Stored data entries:
== Segment start ==

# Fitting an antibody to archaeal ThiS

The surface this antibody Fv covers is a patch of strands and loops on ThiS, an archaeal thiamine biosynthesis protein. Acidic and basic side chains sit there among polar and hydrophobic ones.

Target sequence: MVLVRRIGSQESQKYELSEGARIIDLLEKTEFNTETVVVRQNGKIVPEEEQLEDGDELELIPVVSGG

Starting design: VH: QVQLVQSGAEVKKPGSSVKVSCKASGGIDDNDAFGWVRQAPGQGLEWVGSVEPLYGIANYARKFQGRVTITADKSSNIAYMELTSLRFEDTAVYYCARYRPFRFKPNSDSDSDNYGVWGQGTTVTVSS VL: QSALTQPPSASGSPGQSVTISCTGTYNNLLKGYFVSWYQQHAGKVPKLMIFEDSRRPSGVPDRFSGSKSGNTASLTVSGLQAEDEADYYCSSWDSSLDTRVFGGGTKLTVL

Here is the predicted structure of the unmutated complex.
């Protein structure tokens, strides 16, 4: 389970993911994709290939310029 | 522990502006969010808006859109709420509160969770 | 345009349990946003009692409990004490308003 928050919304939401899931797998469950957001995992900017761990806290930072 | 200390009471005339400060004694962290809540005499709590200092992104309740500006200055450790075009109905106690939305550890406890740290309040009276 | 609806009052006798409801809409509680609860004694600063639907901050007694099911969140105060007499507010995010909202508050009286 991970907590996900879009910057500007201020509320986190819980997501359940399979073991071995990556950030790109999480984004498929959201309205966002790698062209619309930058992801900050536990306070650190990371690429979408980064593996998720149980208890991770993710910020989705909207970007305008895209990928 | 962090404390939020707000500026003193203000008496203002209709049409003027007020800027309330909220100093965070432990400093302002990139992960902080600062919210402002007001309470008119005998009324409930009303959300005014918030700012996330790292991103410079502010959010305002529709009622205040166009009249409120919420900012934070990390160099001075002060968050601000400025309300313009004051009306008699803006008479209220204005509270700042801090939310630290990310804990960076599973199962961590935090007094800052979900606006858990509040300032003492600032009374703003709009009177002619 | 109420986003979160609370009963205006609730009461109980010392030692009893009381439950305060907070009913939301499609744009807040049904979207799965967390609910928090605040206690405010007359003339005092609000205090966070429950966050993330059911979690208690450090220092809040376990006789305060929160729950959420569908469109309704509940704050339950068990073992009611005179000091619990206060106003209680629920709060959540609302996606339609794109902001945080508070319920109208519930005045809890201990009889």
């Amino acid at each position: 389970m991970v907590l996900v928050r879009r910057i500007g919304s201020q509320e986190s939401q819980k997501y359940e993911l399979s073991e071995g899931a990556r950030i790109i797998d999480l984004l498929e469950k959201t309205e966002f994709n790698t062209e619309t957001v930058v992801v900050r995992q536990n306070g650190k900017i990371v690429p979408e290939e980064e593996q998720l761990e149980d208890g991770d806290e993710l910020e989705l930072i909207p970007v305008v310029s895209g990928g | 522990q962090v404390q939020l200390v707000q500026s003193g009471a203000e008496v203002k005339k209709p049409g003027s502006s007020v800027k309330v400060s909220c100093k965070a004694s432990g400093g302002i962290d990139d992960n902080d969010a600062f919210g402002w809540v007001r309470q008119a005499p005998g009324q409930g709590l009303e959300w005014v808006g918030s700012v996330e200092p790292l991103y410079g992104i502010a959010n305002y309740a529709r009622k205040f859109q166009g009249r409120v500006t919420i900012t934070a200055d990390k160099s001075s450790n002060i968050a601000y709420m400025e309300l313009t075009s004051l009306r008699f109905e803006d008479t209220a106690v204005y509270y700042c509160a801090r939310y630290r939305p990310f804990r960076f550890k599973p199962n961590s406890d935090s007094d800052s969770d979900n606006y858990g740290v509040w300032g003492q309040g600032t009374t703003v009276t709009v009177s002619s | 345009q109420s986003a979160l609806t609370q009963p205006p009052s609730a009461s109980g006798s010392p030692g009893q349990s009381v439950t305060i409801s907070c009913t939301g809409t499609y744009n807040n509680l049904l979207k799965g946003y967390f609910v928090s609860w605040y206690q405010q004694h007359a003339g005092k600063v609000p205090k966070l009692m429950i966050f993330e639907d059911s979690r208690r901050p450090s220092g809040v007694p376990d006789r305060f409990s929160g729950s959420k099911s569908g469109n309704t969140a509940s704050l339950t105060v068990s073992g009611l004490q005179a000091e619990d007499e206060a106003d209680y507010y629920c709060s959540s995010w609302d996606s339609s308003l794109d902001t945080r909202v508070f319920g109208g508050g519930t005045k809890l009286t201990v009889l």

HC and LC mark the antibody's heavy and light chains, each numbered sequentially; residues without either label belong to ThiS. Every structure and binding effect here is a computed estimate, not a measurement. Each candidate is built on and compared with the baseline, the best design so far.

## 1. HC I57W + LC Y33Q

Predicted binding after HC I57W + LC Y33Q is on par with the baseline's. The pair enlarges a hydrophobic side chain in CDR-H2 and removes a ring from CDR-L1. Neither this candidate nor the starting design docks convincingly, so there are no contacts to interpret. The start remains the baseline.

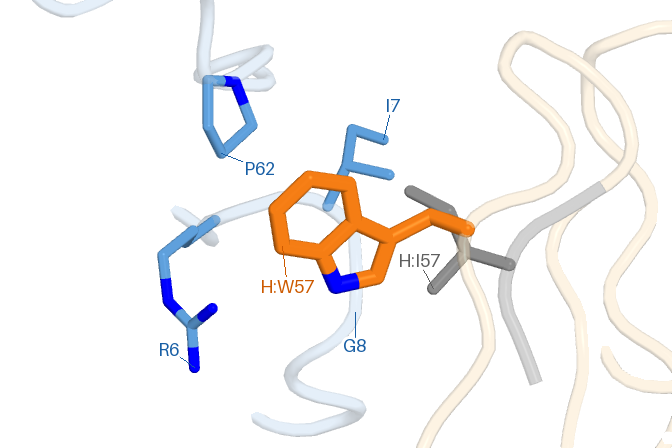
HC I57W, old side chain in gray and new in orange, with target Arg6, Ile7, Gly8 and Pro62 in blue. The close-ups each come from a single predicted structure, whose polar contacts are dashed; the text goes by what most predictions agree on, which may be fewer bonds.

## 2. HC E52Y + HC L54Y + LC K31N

== Segment end ==

▶ **What you are asked to do**
Retype all entries exactly, without the images.

▶ **Finished exercise**
# Fitting an antibody to archaeal ThiS

The surface this antibody Fv covers is a patch of strands and loops on ThiS, an archaeal thiamine biosynthesis protein. Acidic and basic side chains sit there among polar and hydrophobic ones.

Target sequence: MVLVRRIGSQESQKYELSEGARIIDLLEKTEFNTETVVVRQNGKIVPEEEQLEDGDELELIPVVSGG

Starting design: VH: QVQLVQSGAEVKKPGSSVKVSCKASGGIDDNDAFGWVRQAPGQGLEWVGSVEPLYGIANYARKFQGRVTITADKSSNIAYMELTSLRFEDTAVYYCARYRPFRFKPNSDSDSDNYGVWGQGTTVTVSS VL: QSALTQPPSASGSPGQSVTISCTGTYNNLLKGYFVSWYQQHAGKVPKLMIFEDSRRPSGVPDRFSGSKSGNTASLTVSGLQAEDEADYYCSSWDSSLDTRVFGGGTKLTVL

Here is the predicted structure of the unmutated complex.
């Protein structure tokens, strides 16, 4: 389970993911994709290939310029 | 522990502006969010808006859109709420509160969770 | 345009349990946003009692409990004490308003 928050919304939401899931797998469950957001995992900017761990806290930072 | 200390009471005339400060004694962290809540005499709590200092992104309740500006200055450790075009109905106690939305550890406890740290309040009276 | 609806009052006798409801809409509680609860004694600063639907901050007694099911969140105060007499507010995010909202508050009286 991970907590996900879009910057500007201020509320986190819980997501359940399979073991071995990556950030790109999480984004498929959201309205966002790698062209619309930058992801900050536990306070650190990371690429979408980064593996998720149980208890991770993710910020989705909207970007305008895209990928 | 962090404390939020707000500026003193203000008496203002209709049409003027007020800027309330909220100093965070432990400093302002990139992960902080600062919210402002007001309470008119005998009324409930009303959300005014918030700012996330790292991103410079502010959010305002529709009622205040166009009249409120919420900012934070990390160099001075002060968050601000400025309300313009004051009306008699803006008479209220204005509270700042801090939310630290990310804990960076599973199962961590935090007094800052979900606006858990509040300032003492600032009374703003709009009177002619 | 109420986003979160609370009963205006609730009461109980010392030692009893009381439950305060907070009913939301499609744009807040049904979207799965967390609910928090605040206690405010007359003339005092609000205090966070429950966050993330059911979690208690450090220092809040376990006789305060929160729950959420569908469109309704509940704050339950068990073992009611005179000091619990206060106003209680629920709060959540609302996606339609794109902001945080508070319920109208519930005045809890201990009889």
């Amino acid at each position: 389970m991970v907590l996900v928050r879009r910057i500007g919304s201020q509320e986190s939401q819980k997501y359940e993911l399979s073991e071995g899931a990556r950030i790109i797998d999480l984004l498929e469950k959201t309205e966002f994709n790698t062209e619309t957001v930058v992801v900050r995992q536990n306070g650190k900017i990371v690429p979408e290939e980064e593996q998720l761990e149980d208890g991770d806290e993710l910020e989705l930072i909207p970007v305008v310029s895209g990928g | 522990q962090v404390q939020l200390v707000q500026s003193g009471a203000e008496v203002k005339k209709p049409g003027s502006s007020v800027k309330v400060s909220c100093k965070a004694s432990g400093g302002i962290d990139d992960n902080d969010a600062f919210g402002w809540v007001r309470q008119a005499p005998g009324q409930g709590l009303e959300w005014v808006g918030s700012v996330e200092p790292l991103y410079g992104i502010a959010n305002y309740a529709r009622k205040f859109q166009g009249r409120v500006t919420i900012t934070a200055d990390k160099s001075s450790n002060i968050a601000y709420m400025e309300l313009t075009s004051l009306r008699f109905e803006d008479t209220a106690v204005y509270y700042c509160a801090r939310y630290r939305p990310f804990r960076f550890k599973p199962n961590s406890d935090s007094d800052s969770d979900n606006y858990g740290v509040w300032g003492q309040g600032t009374t703003v009276t709009v009177s002619s | 345009q109420s986003a979160l609806t609370q009963p205006p009052s609730a009461s109980g006798s010392p030692g009893q349990s009381v439950t305060i409801s907070c009913t939301g809409t499609y744009n807040n509680l049904l979207k799965g946003y967390f609910v928090s609860w605040y206690q405010q004694h007359a003339g005092k600063v609000p205090k966070l009692m429950i966050f993330e639907d059911s979690r208690r901050p450090s220092g809040v007694p376990d006789r305060f409990s929160g729950s959420k099911s569908g469109n309704t969140a509940s704050l339950t105060v068990s073992g009611l004490q005179a000091e619990d007499e206060a106003d209680y507010y629920c709060s959540s995010w609302d996606s339609s308003l794109d902001t945080r909202v508070f319920g109208g508050g519930t005045k809890l009286t201990v009889l």

HC and LC mark the antibody's heavy and light chains, each numbered sequentially; residues without either label belong to ThiS. Every structure and binding effect here is a computed estimate, not a measurement. Each candidate is built on and compared with the baseline, the best design so far.

## 1. HC I57W + LC Y33Q

Predicted binding after HC I57W + LC Y33Q is on par with the baseline's. The pair enlarges a hydrophobic side chain in CDR-H2 and removes a ring from CDR-L1. Neither this candidate nor the starting design docks convincingly, so there are no contacts to interpret. The start remains the baseline.

HC I57W, old side chain in gray and new in orange, with target Arg6, Ile7, Gly8 and Pro62 in blue. The close-ups each come from a single predicted structure, whose polar contacts are dashed; the text goes by what most predictions agree on, which may be fewer bonds.

## 2. HC E52Y + HC L54Y + LC K31N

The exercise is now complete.